10.Mixed epithelial and stromal tumor family of the kidney: clinical and MRI features
Huiping GUO ; Yuwei HAO ; Huanhuan KANG ; Wei XU ; Xiaohui DING ; Xiaojing ZHANG ; Jian ZHAO ; Xu BAI ; Huiyi YE ; Haiyi WANG
Chinese Journal of Radiology 2023;57(6):661-667
Objective:To investigate the clinical and MRI features of the mixed epithelial and stromal tumor family (MESTF) of the kidney.Methods:From January 2009 to September 2021, 42 patients with pathologically-proven MESTF from the First Medical Center of Chinese PLA General Hospital were collected in this retrospective study. Clinical information, MRI features, and pathological results were documented. According to the Bosniak classification (BC) version 2019, all MESTFs were divided into cystic MESTFs (36 cases) and solid-cystic MESTFs (6 cases). The R.E.N.A.L. nephrometry score (RNS), lesion size, laterality, location, margin, shape, growth pattern, presence of protruding into renal sinus, hemorrhage, and enhancement pattern were evaluated and documented. Based on BC versions 2005 and 2019, all the cystic MESTFs were assessed and divided into low (Ⅰ, Ⅱ, ⅡF) and high (Ⅲ, Ⅳ) grades. The independent sample t test or Mann-Whitney U test were performed to compare age, RNS, and lesion size between cystic MESTFs and solid-cystic MESTFs. Pearson χ 2 test, continuity-adjusted χ 2 test or Fisher exact probability test were utilized to evaluated the differences of clinical and MRI features and the distribution of low or high grades in two versions of BC. Results:Forty-two MESTFs were unilateral and solitary masses, 25 males and 17 females, with a mean age of (41±13) years old.
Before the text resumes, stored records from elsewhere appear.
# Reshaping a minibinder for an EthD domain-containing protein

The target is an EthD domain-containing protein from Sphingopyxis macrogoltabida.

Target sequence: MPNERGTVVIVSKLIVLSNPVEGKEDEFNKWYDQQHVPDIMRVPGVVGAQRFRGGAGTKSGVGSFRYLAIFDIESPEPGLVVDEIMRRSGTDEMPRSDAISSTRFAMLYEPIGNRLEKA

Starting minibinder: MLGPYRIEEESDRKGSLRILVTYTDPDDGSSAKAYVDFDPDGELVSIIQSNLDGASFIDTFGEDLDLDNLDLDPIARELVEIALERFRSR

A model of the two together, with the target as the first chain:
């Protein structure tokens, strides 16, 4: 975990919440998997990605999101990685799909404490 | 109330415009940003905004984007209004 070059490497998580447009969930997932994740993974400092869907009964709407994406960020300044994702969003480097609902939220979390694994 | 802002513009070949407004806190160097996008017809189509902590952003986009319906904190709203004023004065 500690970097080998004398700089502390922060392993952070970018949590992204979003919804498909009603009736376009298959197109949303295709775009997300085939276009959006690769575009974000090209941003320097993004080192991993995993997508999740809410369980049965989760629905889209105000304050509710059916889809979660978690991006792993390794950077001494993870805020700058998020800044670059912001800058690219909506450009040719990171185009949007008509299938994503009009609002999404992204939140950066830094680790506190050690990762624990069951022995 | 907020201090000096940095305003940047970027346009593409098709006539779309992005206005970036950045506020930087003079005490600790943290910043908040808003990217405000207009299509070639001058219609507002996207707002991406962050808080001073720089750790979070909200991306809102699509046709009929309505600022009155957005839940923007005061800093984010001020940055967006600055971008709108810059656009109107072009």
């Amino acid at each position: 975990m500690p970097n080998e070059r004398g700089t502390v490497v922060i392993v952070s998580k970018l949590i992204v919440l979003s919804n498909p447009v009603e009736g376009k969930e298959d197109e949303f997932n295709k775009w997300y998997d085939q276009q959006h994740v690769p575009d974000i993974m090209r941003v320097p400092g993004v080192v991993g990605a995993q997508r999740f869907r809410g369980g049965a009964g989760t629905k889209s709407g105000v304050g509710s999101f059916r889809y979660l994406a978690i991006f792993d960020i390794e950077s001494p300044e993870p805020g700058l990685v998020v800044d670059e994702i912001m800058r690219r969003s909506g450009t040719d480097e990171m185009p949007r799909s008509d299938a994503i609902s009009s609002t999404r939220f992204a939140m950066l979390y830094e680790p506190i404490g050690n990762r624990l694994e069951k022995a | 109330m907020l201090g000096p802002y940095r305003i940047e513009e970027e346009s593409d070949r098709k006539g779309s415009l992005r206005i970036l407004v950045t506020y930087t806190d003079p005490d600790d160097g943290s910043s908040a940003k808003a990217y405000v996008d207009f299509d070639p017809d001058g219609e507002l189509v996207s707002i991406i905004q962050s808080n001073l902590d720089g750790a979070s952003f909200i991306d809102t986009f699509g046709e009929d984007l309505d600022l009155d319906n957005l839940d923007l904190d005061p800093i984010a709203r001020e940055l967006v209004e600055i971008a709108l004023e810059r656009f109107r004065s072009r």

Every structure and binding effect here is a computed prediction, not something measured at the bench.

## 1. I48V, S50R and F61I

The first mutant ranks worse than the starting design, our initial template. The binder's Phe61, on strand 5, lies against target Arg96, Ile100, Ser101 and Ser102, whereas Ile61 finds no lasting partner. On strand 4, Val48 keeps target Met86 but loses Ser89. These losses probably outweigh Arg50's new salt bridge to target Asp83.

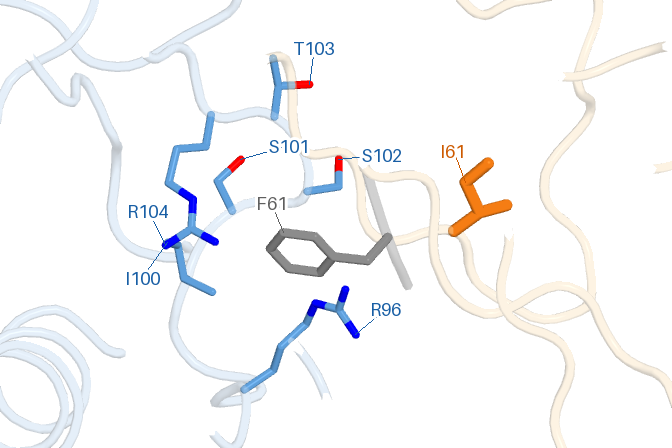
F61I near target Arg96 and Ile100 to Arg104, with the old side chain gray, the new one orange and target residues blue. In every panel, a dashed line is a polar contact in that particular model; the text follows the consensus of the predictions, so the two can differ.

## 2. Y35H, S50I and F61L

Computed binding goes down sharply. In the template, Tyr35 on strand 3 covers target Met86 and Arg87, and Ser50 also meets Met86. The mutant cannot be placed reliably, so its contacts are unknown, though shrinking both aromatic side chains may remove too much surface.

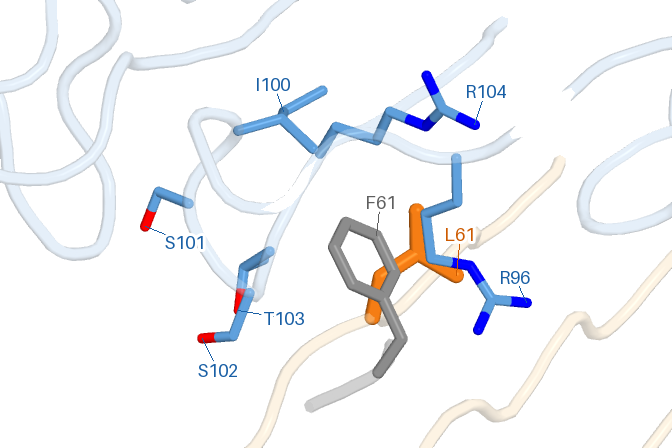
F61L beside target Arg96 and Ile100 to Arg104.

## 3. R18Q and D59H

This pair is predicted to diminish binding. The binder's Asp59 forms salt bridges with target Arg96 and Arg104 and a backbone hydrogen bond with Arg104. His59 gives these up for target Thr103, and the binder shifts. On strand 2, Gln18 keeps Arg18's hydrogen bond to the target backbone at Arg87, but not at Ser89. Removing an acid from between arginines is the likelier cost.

Compared to solid-cystic MESTFs, cystic MESTFs were prone to demonstrate endophytic growth pattern (χ 2=17.77, P<0.001), and no significant differences in other clinical and MRI features were observed between cystic and solid-cystic MESTFs (all P>0.05). There were 7 low-grade and 29 high-grade tumors in the BC version 2005, respectively. Meanwhile, 24 low-grade and 12 high-grade tumors in the BC version 2019, respectively. The distribution of low or high-grade tumors in the two versions of BC had a statistically significant difference (χ 2=16.37, P<0.001). Conclusion:MESTFs demonstrated middle-age onset and no gender predilection. Cystic MESTFs are more likely to exhibit endophytic growth pattern with low-grade classification in BC system version 2019.